#### DATA EXTRACT
○ ○ ○ ○ ○
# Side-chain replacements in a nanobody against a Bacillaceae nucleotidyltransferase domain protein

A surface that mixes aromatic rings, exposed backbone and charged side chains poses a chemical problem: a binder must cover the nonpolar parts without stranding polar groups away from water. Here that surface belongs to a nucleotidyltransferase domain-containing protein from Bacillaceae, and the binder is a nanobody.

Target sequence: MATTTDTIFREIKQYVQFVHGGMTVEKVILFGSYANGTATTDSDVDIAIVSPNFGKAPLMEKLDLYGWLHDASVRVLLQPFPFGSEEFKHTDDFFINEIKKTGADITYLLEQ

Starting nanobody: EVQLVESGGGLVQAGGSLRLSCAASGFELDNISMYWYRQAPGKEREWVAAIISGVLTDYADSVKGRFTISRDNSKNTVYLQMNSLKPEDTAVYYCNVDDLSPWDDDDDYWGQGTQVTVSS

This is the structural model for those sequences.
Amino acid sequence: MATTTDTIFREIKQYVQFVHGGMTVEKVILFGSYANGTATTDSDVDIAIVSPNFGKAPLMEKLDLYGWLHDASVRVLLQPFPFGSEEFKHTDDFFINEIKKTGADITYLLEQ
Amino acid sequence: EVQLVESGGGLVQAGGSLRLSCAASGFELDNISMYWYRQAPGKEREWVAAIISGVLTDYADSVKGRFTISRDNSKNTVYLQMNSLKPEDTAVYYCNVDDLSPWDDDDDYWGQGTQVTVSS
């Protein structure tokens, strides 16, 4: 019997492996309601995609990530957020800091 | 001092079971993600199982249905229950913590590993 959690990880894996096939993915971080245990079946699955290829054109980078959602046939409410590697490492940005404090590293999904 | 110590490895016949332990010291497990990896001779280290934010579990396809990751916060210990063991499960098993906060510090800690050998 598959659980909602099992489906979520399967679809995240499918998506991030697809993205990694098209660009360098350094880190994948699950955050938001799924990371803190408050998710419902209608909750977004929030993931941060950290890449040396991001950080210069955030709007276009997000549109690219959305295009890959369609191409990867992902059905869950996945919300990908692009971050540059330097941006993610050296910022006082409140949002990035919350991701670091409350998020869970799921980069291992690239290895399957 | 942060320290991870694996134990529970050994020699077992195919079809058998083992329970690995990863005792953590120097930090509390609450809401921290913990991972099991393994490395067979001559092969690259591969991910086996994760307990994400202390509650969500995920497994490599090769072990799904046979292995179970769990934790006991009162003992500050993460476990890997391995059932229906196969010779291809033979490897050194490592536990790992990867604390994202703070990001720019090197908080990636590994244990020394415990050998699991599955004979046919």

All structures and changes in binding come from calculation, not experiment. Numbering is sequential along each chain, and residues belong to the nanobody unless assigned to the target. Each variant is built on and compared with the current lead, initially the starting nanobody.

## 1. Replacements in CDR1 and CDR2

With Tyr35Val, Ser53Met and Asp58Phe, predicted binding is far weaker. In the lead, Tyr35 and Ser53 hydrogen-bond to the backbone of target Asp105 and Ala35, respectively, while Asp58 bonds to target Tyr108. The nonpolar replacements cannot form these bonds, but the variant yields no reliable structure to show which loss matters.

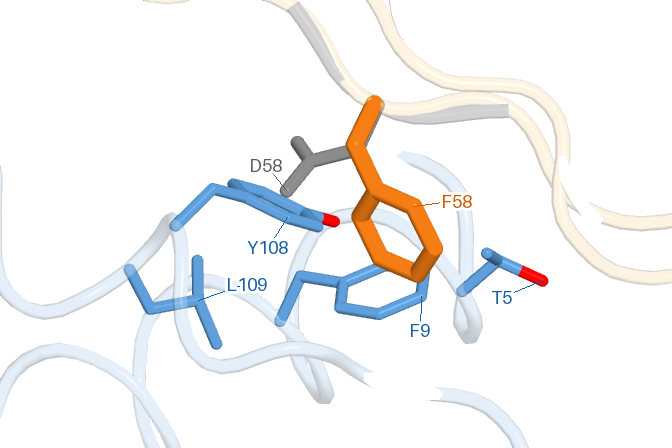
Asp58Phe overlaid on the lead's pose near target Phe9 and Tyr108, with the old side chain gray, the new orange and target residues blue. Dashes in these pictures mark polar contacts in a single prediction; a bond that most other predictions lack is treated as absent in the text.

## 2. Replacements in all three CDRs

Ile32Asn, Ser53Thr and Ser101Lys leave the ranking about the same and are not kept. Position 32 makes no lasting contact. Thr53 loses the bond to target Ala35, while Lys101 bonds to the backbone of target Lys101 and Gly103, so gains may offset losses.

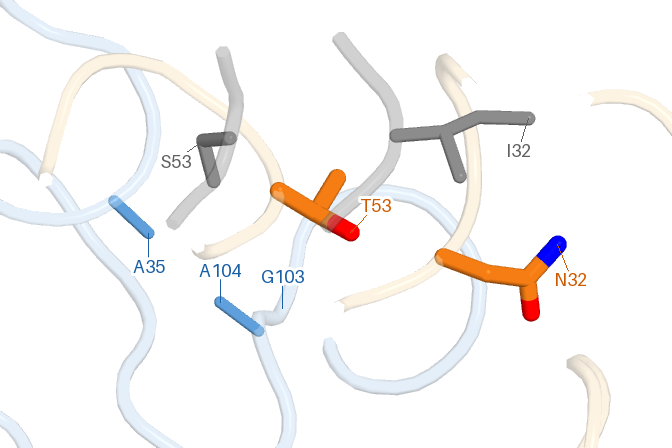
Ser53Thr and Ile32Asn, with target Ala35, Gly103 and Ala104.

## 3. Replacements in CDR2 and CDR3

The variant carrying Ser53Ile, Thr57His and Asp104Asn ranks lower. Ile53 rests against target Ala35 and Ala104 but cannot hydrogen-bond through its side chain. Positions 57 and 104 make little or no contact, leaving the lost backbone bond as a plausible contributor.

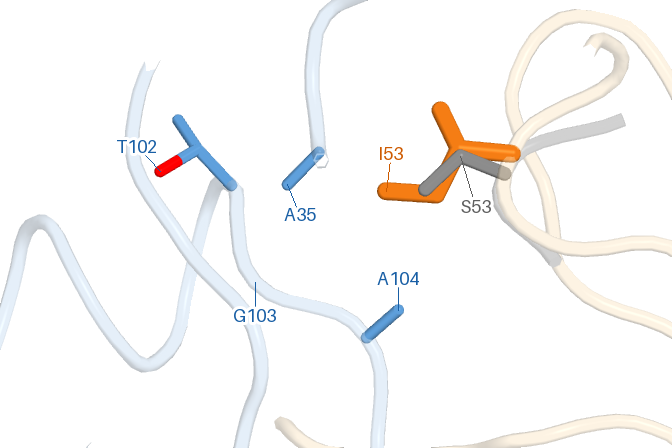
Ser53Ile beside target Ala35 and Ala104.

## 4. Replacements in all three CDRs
○ ○ ○ ○ ○
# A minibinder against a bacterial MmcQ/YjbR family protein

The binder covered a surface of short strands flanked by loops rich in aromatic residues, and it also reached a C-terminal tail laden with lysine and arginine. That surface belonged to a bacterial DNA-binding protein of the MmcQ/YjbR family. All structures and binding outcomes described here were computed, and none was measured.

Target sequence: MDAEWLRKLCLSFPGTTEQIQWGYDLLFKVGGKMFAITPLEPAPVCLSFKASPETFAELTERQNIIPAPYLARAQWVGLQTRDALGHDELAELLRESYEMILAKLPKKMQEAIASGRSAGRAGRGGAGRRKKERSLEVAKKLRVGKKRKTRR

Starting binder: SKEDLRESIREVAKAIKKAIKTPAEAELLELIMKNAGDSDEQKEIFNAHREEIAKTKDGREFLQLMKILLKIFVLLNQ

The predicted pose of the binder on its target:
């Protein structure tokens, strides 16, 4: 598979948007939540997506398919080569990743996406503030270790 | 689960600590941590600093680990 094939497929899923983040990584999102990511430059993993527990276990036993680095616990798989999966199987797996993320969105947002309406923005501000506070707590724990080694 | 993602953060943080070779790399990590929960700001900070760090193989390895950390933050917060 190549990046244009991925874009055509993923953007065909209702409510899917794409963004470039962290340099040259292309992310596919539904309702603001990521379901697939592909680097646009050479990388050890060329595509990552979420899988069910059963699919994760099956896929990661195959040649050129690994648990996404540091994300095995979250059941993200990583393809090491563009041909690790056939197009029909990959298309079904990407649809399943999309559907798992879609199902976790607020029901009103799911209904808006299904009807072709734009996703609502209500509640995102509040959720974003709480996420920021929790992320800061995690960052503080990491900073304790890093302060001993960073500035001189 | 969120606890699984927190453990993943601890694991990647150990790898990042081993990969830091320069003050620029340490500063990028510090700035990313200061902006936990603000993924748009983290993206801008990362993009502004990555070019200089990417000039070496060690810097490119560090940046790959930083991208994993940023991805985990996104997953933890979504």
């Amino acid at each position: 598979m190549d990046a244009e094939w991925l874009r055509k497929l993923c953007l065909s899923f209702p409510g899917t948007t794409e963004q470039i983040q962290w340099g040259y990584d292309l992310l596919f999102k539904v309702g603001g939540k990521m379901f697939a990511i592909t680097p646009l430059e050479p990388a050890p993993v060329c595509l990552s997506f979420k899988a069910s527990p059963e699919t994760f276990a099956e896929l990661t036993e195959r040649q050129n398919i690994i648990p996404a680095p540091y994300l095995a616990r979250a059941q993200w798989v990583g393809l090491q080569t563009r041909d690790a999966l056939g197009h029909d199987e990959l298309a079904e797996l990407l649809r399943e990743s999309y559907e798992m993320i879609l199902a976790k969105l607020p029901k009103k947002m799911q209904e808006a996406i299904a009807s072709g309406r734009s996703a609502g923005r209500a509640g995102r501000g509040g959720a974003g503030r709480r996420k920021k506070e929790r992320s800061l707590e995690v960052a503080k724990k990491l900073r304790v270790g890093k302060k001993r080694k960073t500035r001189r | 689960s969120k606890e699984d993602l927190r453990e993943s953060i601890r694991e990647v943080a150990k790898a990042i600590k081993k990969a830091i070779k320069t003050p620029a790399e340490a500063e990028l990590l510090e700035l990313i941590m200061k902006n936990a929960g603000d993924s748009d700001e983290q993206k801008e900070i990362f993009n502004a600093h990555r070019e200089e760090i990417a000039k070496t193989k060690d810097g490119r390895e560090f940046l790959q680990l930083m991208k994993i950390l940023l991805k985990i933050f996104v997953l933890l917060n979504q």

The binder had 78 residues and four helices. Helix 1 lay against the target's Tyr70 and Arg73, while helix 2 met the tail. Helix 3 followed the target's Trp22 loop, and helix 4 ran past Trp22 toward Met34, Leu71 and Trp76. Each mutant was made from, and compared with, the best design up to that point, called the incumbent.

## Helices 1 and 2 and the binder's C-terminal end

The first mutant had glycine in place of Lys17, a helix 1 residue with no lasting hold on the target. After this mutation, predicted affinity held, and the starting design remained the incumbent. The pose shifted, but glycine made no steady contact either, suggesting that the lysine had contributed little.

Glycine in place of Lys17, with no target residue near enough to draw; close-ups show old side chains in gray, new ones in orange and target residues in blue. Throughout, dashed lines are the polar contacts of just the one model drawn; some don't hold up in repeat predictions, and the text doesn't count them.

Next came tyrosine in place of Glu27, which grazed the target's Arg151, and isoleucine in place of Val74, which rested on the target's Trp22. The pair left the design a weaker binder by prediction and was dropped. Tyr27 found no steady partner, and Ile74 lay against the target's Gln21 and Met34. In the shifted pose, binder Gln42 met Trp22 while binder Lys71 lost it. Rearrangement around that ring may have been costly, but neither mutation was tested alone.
○ ○ ○ ○ ○
#### THE PROBLEM
Look through the data above for the word "made". Report each line where it occurs.

#### SOLUTION TO THE EXERCISE
The binder had 78 residues and four helices. Helix 1 lay against the target's Tyr70 and Arg73, while helix 2 met the tail. Helix 3 followed the target's Trp22 loop, and helix 4 ran past Trp22 toward Met34, Leu71 and Trp76. Each mutant was made from, and compared with, the best design up to that point, called the incumbent.
The first mutant had glycine in place of Lys17, a helix 1 residue with no lasting hold on the target. After this mutation, predicted affinity held, and the starting design remained the incumbent. The pose shifted, but glycine made no steady contact either, suggesting that the lysine had contributed little.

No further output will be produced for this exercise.